| Work instructions |
Please copy each line of the listing below in which the word "where" appears.

| Information given |
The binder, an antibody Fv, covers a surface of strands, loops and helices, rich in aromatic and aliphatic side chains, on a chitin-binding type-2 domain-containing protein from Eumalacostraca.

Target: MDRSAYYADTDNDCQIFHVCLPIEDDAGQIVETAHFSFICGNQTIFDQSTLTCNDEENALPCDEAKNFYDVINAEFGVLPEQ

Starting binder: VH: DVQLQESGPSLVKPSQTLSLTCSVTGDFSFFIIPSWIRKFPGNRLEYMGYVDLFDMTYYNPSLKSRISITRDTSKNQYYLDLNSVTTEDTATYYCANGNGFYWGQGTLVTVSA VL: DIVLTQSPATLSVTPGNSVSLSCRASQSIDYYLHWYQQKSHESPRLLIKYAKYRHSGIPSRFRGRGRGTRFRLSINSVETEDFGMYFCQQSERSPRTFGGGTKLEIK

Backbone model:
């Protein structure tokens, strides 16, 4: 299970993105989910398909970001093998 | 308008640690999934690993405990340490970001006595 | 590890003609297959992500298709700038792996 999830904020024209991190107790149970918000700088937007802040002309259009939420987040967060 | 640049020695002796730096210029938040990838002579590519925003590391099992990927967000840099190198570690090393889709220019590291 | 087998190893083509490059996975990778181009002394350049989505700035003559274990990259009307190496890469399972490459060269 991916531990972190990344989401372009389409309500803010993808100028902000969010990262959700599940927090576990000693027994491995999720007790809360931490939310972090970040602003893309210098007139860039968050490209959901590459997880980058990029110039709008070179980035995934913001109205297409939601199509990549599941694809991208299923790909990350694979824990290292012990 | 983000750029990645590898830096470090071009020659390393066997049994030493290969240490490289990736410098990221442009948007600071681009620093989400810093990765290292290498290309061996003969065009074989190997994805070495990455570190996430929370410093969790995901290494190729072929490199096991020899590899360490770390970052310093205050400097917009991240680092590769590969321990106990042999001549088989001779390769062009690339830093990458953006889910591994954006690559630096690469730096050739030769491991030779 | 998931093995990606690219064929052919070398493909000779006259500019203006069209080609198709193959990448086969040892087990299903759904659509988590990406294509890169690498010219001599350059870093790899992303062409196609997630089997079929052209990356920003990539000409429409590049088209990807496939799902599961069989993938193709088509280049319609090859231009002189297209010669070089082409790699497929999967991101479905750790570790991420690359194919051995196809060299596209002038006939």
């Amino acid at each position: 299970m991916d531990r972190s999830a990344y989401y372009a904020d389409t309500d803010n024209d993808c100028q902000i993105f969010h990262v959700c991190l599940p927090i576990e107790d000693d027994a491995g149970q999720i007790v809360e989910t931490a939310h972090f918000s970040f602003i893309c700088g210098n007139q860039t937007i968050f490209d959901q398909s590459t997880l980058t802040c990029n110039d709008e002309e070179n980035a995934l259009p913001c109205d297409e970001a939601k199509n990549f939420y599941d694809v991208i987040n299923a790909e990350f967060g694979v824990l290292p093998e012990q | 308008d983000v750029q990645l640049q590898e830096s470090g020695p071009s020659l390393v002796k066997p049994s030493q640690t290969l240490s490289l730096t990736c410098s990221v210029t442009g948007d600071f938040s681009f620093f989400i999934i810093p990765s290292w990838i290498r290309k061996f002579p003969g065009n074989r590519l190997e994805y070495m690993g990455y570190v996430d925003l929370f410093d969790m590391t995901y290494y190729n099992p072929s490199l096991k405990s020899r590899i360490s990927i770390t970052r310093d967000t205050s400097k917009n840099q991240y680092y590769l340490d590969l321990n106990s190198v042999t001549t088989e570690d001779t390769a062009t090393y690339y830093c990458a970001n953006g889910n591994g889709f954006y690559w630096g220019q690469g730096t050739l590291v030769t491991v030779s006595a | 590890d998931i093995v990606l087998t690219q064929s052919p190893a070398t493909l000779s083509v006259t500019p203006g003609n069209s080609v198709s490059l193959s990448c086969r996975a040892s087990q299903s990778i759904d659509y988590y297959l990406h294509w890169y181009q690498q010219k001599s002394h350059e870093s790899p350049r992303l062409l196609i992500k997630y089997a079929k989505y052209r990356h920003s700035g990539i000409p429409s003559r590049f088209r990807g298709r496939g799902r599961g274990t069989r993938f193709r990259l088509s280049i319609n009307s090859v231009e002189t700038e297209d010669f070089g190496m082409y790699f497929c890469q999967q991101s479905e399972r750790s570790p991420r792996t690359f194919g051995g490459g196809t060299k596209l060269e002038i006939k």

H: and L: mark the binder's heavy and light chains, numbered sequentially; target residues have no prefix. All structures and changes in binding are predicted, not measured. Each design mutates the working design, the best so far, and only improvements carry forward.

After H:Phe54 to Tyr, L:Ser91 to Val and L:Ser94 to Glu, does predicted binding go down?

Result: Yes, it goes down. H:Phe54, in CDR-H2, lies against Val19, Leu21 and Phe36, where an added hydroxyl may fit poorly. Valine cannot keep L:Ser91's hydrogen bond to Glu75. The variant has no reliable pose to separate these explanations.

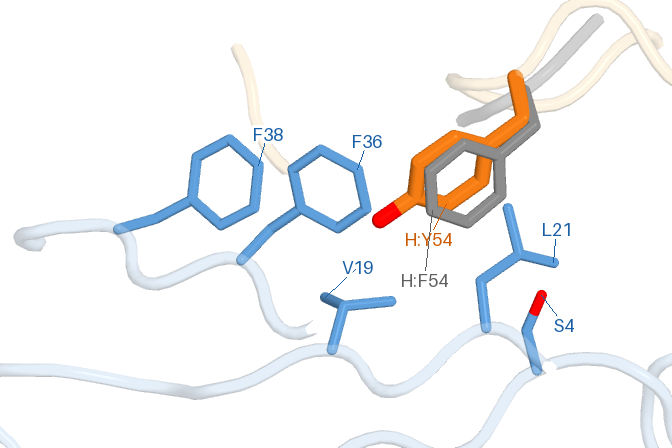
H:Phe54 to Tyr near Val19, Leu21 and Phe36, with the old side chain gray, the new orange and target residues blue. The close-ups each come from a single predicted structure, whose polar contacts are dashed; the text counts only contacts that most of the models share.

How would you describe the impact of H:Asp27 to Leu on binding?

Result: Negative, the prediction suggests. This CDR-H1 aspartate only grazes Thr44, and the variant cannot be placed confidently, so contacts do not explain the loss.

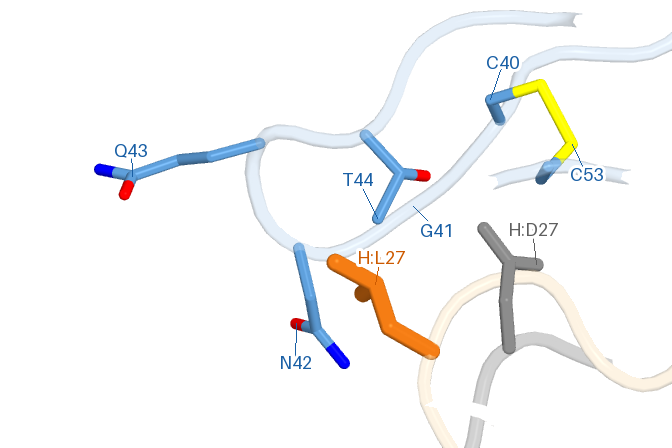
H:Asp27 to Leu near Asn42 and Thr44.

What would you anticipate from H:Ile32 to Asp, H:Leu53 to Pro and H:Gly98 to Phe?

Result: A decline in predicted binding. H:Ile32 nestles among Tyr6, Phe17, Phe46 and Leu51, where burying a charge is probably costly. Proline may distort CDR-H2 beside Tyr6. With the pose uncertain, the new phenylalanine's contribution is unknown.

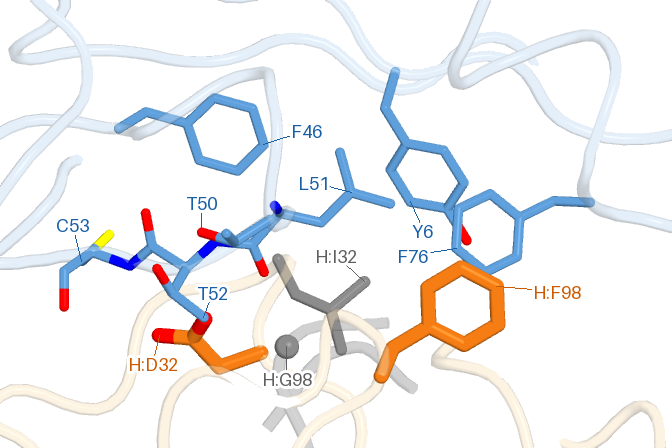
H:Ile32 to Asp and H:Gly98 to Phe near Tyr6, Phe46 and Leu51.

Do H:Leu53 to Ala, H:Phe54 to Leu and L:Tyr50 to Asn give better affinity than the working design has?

| Output for this task |
Result: Yes, it goes down. H:Phe54, in CDR-H2, lies against Val19, Leu21 and Phe36, where an added hydroxyl may fit poorly. Valine cannot keep L:Ser91's hydrogen bond to Glu75. The variant has no reliable pose to separate these explanations.
Result: A decline in predicted binding. H:Ile32 nestles among Tyr6, Phe17, Phe46 and Leu51, where burying a charge is probably costly. Proline may distort CDR-H2 beside Tyr6. With the pose uncertain, the new phenylalanine's contribution is unknown.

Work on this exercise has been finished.